Exercise: Repeat only the stretch of lines below that runs from the line with "## 1. R101Q" through the line with "Is R101Q bad", unaltered.

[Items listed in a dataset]

<<<<

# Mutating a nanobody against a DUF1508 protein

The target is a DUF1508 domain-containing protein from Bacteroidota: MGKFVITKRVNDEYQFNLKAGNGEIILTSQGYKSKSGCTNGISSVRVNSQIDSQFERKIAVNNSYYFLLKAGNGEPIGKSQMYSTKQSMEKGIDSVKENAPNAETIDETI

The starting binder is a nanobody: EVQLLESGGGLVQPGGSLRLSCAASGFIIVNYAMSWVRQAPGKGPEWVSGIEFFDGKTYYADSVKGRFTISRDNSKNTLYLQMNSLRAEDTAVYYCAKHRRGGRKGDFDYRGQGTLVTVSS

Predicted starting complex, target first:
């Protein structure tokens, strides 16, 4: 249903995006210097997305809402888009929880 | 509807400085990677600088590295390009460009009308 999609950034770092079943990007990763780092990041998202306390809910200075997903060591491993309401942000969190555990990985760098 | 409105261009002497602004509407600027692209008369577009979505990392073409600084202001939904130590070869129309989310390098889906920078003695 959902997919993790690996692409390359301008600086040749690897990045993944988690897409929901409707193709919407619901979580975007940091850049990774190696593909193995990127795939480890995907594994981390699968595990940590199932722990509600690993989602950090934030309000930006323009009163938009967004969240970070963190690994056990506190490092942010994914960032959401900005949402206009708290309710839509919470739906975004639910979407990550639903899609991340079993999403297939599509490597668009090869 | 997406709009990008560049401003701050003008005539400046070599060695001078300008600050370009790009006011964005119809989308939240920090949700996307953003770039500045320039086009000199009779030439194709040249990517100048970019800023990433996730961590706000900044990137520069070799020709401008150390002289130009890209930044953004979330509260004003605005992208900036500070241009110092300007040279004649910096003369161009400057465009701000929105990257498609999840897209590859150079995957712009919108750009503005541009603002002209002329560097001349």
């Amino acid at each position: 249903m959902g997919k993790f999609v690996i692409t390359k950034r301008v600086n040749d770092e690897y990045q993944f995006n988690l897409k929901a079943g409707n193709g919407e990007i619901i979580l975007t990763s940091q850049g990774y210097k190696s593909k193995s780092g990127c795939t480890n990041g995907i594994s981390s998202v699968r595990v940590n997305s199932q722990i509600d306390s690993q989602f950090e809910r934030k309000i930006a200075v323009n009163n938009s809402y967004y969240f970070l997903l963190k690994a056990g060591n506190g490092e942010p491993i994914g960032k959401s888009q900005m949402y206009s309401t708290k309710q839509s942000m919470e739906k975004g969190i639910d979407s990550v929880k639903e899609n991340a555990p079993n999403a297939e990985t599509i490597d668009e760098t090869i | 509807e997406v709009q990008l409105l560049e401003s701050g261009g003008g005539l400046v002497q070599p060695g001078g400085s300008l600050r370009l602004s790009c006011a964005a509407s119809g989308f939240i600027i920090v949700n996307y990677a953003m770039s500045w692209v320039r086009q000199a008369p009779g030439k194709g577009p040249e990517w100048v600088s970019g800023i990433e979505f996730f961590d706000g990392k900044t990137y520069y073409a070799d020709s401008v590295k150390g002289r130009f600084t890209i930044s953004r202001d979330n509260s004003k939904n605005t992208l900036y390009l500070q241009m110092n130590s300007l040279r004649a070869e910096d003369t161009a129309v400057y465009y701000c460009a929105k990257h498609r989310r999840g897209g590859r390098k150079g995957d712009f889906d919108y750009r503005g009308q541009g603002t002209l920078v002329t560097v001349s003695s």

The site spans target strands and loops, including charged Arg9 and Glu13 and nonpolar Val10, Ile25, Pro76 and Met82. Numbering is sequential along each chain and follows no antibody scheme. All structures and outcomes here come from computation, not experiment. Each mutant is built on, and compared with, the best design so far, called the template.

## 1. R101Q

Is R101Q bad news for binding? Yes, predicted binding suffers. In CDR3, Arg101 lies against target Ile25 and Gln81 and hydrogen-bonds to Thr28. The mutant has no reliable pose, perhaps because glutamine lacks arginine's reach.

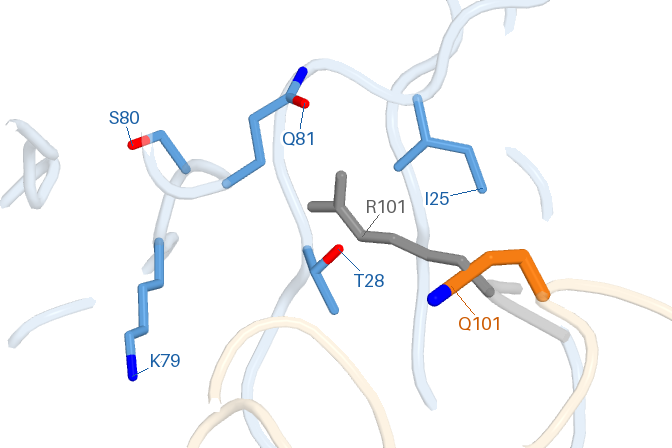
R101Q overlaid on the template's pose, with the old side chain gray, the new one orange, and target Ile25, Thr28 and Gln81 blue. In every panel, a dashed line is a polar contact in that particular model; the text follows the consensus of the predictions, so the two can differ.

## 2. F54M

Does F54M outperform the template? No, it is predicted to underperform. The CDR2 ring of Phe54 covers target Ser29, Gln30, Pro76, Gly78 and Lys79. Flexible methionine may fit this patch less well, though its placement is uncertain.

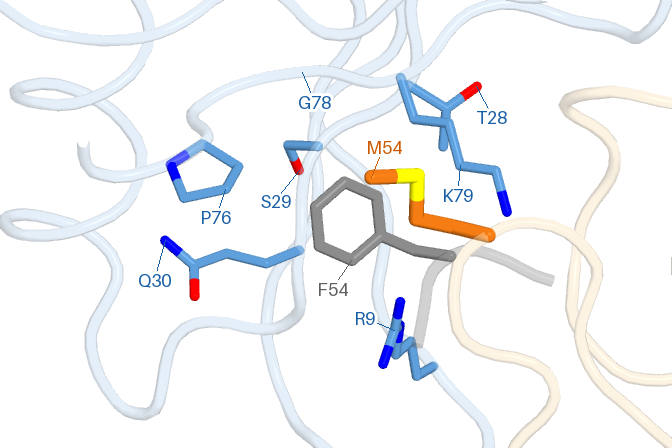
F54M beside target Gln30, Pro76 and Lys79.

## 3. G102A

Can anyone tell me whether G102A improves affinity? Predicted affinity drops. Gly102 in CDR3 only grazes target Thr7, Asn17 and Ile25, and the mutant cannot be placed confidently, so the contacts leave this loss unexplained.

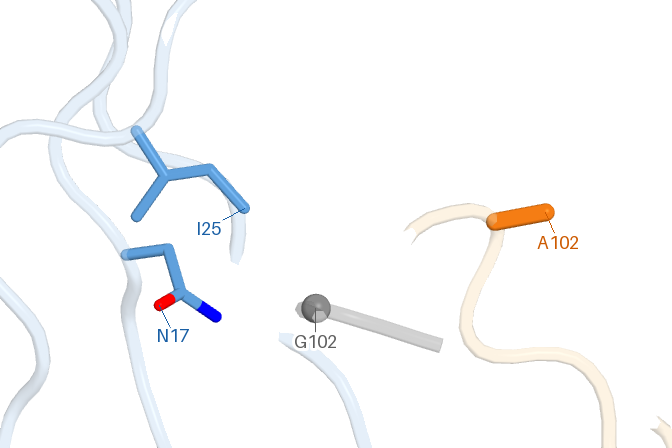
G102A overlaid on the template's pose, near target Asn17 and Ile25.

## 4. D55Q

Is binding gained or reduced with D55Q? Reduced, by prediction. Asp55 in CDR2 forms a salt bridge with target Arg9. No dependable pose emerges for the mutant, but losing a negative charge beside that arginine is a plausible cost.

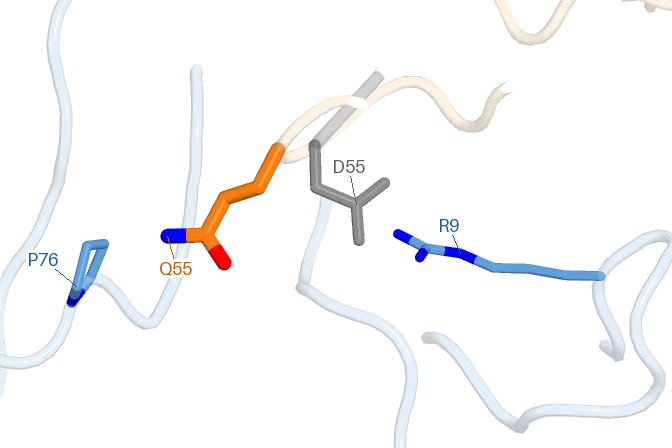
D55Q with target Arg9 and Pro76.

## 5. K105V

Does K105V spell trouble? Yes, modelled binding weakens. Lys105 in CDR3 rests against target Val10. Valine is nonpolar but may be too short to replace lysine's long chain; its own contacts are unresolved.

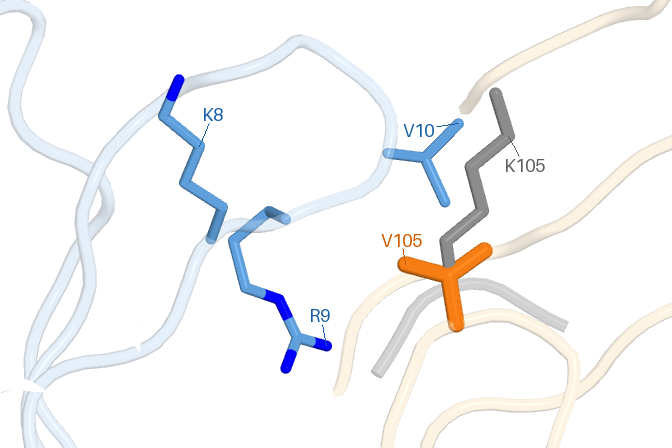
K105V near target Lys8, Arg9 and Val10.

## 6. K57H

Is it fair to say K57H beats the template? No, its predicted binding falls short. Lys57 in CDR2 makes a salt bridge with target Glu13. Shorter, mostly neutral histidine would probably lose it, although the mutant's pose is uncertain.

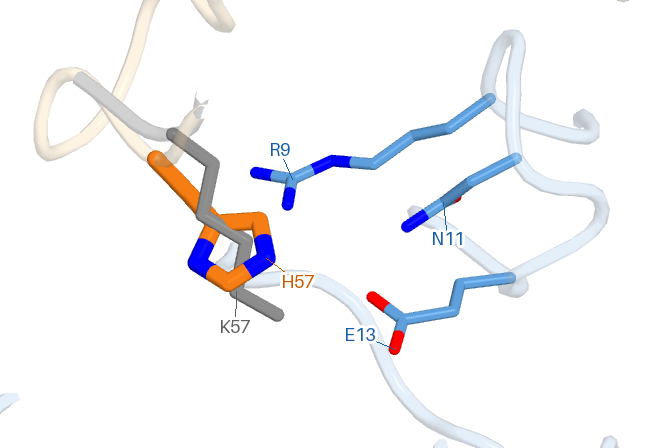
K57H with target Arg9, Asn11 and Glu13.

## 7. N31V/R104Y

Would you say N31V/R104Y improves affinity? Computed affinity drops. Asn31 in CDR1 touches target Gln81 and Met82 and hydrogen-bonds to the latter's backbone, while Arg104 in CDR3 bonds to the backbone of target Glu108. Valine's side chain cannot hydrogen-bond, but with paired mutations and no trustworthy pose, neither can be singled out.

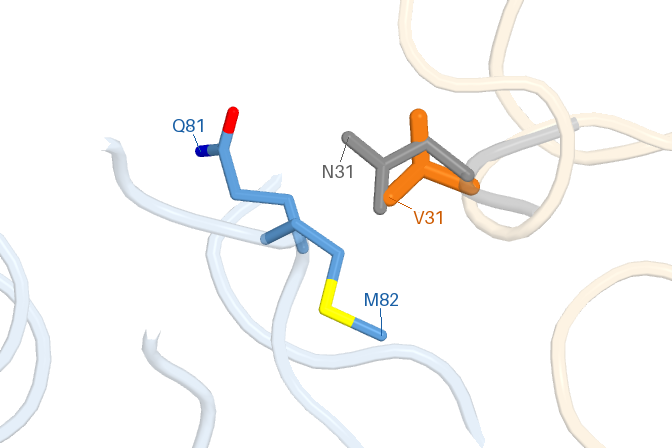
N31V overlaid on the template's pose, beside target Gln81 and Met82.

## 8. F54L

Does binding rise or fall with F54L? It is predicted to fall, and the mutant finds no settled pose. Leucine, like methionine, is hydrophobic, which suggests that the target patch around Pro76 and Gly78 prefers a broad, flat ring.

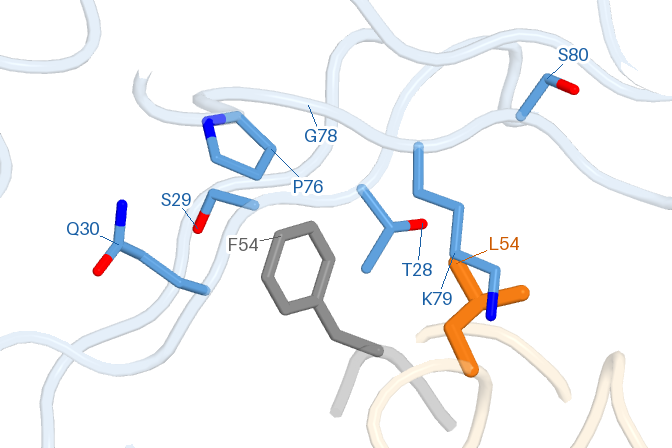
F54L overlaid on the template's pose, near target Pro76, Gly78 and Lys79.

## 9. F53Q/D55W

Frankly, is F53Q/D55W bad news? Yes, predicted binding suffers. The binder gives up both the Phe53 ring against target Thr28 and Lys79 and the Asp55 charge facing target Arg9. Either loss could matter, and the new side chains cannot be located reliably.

>>>>

Your solution:
## 1. R101Q

Is R101Q bad news for binding? Yes, predicted binding suffers. In CDR3, Arg101 lies against target Ile25 and Gln81 and hydrogen-bonds to Thr28. The mutant has no reliable pose, perhaps because glutamine lacks arginine's reach.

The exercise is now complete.